──────── Exercise input ────────
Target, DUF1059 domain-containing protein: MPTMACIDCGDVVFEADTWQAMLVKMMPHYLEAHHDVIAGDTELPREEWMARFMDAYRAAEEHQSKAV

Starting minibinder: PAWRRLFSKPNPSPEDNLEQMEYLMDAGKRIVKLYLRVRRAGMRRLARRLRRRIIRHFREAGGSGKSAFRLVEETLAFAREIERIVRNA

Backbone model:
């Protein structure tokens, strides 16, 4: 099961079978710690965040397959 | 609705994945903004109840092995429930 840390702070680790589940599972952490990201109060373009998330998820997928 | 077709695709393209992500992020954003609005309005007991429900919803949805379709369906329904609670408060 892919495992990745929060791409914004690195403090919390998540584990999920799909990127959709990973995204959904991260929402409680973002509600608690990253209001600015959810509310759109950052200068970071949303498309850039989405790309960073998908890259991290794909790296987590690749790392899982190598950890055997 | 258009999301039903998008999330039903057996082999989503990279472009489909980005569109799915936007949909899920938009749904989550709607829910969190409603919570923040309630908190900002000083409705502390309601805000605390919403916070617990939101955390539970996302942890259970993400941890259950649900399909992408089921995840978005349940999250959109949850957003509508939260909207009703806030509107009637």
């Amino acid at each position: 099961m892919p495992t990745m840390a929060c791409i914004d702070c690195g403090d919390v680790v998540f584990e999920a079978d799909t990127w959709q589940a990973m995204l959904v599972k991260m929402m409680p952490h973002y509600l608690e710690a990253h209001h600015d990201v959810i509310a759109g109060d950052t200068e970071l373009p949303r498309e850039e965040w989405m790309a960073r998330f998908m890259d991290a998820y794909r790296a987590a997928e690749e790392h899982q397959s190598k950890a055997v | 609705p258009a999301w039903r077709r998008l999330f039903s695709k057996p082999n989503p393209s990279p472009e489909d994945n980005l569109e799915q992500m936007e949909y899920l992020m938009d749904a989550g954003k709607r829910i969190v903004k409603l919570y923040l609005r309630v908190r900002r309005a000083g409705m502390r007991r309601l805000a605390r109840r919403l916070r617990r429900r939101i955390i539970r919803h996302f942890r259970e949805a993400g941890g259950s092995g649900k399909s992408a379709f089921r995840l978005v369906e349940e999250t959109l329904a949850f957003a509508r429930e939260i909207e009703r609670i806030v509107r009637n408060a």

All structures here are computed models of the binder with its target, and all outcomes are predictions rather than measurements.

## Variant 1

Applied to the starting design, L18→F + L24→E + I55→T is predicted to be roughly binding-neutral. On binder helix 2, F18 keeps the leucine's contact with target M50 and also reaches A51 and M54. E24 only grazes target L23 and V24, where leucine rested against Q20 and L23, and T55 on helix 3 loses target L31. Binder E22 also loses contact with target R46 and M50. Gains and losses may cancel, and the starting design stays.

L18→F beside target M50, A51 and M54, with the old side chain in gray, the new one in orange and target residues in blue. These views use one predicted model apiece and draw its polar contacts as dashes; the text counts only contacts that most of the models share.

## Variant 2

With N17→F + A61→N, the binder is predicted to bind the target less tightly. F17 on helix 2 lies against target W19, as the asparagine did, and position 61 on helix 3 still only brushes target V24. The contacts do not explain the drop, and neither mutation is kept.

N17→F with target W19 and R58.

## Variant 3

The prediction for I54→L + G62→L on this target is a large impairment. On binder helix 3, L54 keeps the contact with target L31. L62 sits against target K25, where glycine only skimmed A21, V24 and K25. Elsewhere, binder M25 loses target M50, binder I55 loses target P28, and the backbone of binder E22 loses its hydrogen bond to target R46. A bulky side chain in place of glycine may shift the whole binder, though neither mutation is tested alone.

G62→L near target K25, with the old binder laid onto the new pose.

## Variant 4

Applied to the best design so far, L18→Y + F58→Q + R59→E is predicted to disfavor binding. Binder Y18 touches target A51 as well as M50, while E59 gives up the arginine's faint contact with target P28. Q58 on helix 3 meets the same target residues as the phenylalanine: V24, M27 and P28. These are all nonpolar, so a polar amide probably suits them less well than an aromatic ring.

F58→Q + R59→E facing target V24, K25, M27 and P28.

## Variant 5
────────
> [Task item]
Lines that hold "Variant" are the ones to copy, so pick each out from the data.

> [Output]
## Variant 1
## Variant 2
## Variant 3
## Variant 4
## Variant 5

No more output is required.